[Start of section]

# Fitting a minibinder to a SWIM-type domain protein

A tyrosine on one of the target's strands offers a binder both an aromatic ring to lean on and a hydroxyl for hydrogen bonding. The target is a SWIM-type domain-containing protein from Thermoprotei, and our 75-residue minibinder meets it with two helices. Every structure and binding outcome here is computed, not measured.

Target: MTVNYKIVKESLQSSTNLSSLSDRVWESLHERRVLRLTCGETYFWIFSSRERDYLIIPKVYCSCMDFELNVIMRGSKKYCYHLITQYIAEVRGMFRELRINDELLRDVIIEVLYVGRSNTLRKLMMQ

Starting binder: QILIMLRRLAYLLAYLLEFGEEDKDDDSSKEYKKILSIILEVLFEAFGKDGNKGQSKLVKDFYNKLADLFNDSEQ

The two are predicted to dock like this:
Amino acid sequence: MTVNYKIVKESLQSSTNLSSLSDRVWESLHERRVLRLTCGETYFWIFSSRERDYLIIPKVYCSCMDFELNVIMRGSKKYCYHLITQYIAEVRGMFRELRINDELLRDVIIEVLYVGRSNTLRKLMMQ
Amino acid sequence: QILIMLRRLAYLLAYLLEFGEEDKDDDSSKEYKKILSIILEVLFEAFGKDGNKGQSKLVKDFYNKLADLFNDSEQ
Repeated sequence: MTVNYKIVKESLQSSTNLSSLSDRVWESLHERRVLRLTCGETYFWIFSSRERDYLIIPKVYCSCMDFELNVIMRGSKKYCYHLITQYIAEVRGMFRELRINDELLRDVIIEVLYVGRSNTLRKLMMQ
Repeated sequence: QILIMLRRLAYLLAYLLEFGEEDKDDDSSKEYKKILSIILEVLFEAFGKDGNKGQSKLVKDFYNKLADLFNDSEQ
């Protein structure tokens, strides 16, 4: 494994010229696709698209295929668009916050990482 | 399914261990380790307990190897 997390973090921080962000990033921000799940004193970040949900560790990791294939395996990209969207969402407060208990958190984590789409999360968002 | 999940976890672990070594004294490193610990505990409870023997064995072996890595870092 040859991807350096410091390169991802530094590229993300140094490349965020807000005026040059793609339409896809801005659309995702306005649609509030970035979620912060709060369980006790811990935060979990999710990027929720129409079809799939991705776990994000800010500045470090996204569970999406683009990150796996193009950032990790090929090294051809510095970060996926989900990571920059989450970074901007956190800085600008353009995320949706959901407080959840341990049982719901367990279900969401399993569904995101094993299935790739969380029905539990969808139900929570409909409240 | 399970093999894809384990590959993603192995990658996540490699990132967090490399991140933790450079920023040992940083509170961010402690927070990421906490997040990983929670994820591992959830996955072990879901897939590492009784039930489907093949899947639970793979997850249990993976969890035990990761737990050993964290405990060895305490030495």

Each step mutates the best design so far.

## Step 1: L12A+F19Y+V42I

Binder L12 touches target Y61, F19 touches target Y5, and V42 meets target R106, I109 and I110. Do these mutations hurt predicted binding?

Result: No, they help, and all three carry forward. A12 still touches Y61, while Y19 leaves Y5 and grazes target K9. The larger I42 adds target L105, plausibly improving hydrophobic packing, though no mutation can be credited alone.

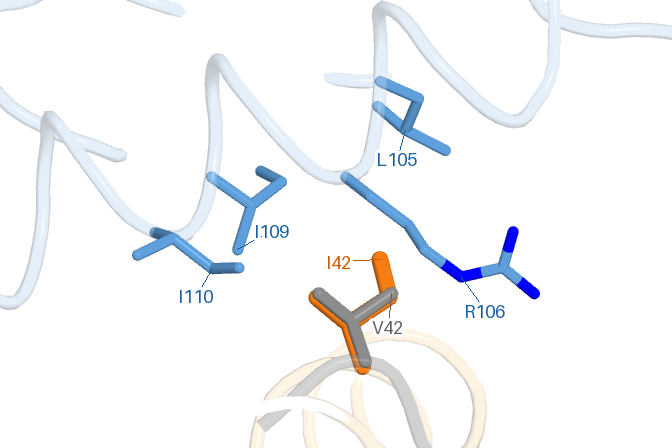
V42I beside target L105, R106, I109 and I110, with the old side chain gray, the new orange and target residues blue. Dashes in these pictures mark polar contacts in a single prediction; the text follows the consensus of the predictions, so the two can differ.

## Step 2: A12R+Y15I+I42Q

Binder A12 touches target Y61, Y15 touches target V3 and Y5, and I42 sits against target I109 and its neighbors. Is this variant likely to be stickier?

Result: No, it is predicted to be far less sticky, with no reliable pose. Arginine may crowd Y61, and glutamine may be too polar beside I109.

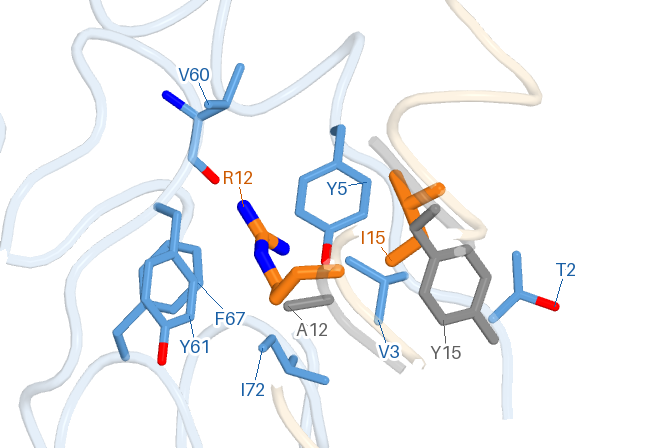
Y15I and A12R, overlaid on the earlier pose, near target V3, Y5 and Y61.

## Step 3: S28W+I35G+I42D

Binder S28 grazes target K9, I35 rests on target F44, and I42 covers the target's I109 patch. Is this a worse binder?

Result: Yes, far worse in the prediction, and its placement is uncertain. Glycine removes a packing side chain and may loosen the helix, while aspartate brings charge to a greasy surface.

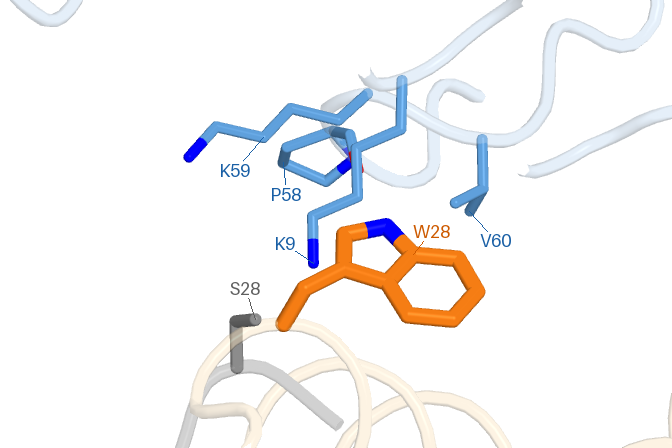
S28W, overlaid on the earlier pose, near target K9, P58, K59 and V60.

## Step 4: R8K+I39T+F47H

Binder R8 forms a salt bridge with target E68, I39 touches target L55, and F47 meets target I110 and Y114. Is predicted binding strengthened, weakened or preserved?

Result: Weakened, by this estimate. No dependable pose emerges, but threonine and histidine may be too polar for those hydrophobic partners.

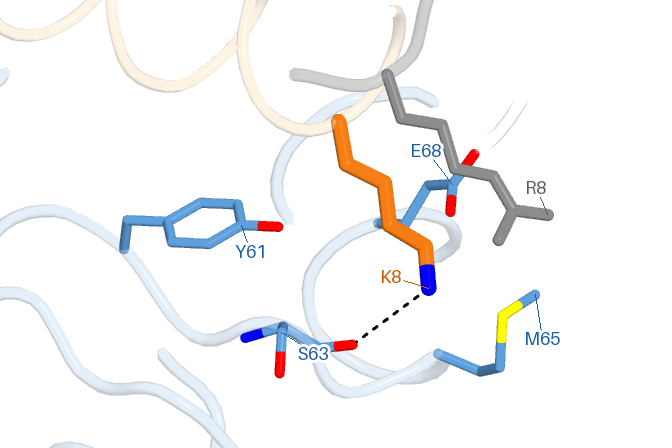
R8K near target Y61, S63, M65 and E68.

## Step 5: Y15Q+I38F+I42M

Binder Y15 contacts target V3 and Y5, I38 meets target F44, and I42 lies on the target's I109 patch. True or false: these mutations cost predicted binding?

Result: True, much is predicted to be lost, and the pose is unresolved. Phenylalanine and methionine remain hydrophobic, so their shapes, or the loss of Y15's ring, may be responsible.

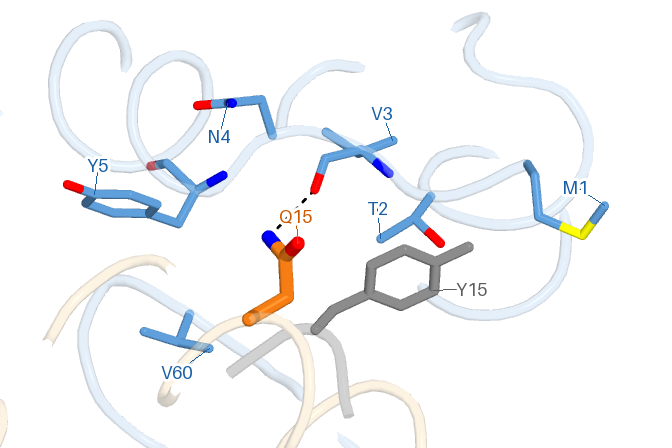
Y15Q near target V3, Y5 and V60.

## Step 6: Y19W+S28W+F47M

[End of section]

Aim of the exercise
Give the listing again exactly, minus its images.

Reply
# Fitting a minibinder to a SWIM-type domain protein

A tyrosine on one of the target's strands offers a binder both an aromatic ring to lean on and a hydroxyl for hydrogen bonding. The target is a SWIM-type domain-containing protein from Thermoprotei, and our 75-residue minibinder meets it with two helices. Every structure and binding outcome here is computed, not measured.

Target: MTVNYKIVKESLQSSTNLSSLSDRVWESLHERRVLRLTCGETYFWIFSSRERDYLIIPKVYCSCMDFELNVIMRGSKKYCYHLITQYIAEVRGMFRELRINDELLRDVIIEVLYVGRSNTLRKLMMQ

Starting binder: QILIMLRRLAYLLAYLLEFGEEDKDDDSSKEYKKILSIILEVLFEAFGKDGNKGQSKLVKDFYNKLADLFNDSEQ

The two are predicted to dock like this:
Amino acid sequence: MTVNYKIVKESLQSSTNLSSLSDRVWESLHERRVLRLTCGETYFWIFSSRERDYLIIPKVYCSCMDFELNVIMRGSKKYCYHLITQYIAEVRGMFRELRINDELLRDVIIEVLYVGRSNTLRKLMMQ
Amino acid sequence: QILIMLRRLAYLLAYLLEFGEEDKDDDSSKEYKKILSIILEVLFEAFGKDGNKGQSKLVKDFYNKLADLFNDSEQ
Repeated sequence: MTVNYKIVKESLQSSTNLSSLSDRVWESLHERRVLRLTCGETYFWIFSSRERDYLIIPKVYCSCMDFELNVIMRGSKKYCYHLITQYIAEVRGMFRELRINDELLRDVIIEVLYVGRSNTLRKLMMQ
Repeated sequence: QILIMLRRLAYLLAYLLEFGEEDKDDDSSKEYKKILSIILEVLFEAFGKDGNKGQSKLVKDFYNKLADLFNDSEQ
């Protein structure tokens, strides 16, 4: 494994010229696709698209295929668009916050990482 | 399914261990380790307990190897 997390973090921080962000990033921000799940004193970040949900560790990791294939395996990209969207969402407060208990958190984590789409999360968002 | 999940976890672990070594004294490193610990505990409870023997064995072996890595870092 040859991807350096410091390169991802530094590229993300140094490349965020807000005026040059793609339409896809801005659309995702306005649609509030970035979620912060709060369980006790811990935060979990999710990027929720129409079809799939991705776990994000800010500045470090996204569970999406683009990150796996193009950032990790090929090294051809510095970060996926989900990571920059989450970074901007956190800085600008353009995320949706959901407080959840341990049982719901367990279900969401399993569904995101094993299935790739969380029905539990969808139900929570409909409240 | 399970093999894809384990590959993603192995990658996540490699990132967090490399991140933790450079920023040992940083509170961010402690927070990421906490997040990983929670994820591992959830996955072990879901897939590492009784039930489907093949899947639970793979997850249990993976969890035990990761737990050993964290405990060895305490030495």

Each step mutates the best design so far.

## Step 1: L12A+F19Y+V42I

Binder L12 touches target Y61, F19 touches target Y5, and V42 meets target R106, I109 and I110. Do these mutations hurt predicted binding?

Result: No, they help, and all three carry forward. A12 still touches Y61, while Y19 leaves Y5 and grazes target K9. The larger I42 adds target L105, plausibly improving hydrophobic packing, though no mutation can be credited alone.

V42I beside target L105, R106, I109 and I110, with the old side chain gray, the new orange and target residues blue. Dashes in these pictures mark polar contacts in a single prediction; the text follows the consensus of the predictions, so the two can differ.

## Step 2: A12R+Y15I+I42Q

Binder A12 touches target Y61, Y15 touches target V3 and Y5, and I42 sits against target I109 and its neighbors. Is this variant likely to be stickier?

Result: No, it is predicted to be far less sticky, with no reliable pose. Arginine may crowd Y61, and glutamine may be too polar beside I109.

Y15I and A12R, overlaid on the earlier pose, near target V3, Y5 and Y61.

## Step 3: S28W+I35G+I42D

Binder S28 grazes target K9, I35 rests on target F44, and I42 covers the target's I109 patch. Is this a worse binder?

Result: Yes, far worse in the prediction, and its placement is uncertain. Glycine removes a packing side chain and may loosen the helix, while aspartate brings charge to a greasy surface.

S28W, overlaid on the earlier pose, near target K9, P58, K59 and V60.

## Step 4: R8K+I39T+F47H

Binder R8 forms a salt bridge with target E68, I39 touches target L55, and F47 meets target I110 and Y114. Is predicted binding strengthened, weakened or preserved?

Result: Weakened, by this estimate. No dependable pose emerges, but threonine and histidine may be too polar for those hydrophobic partners.

R8K near target Y61, S63, M65 and E68.

## Step 5: Y15Q+I38F+I42M

Binder Y15 contacts target V3 and Y5, I38 meets target F44, and I42 lies on the target's I109 patch. True or false: these mutations cost predicted binding?

Result: True, much is predicted to be lost, and the pose is unresolved. Phenylalanine and methionine remain hydrophobic, so their shapes, or the loss of Y15's ring, may be responsible.

Y15Q near target V3, Y5 and V60.

## Step 6: Y19W+S28W+F47M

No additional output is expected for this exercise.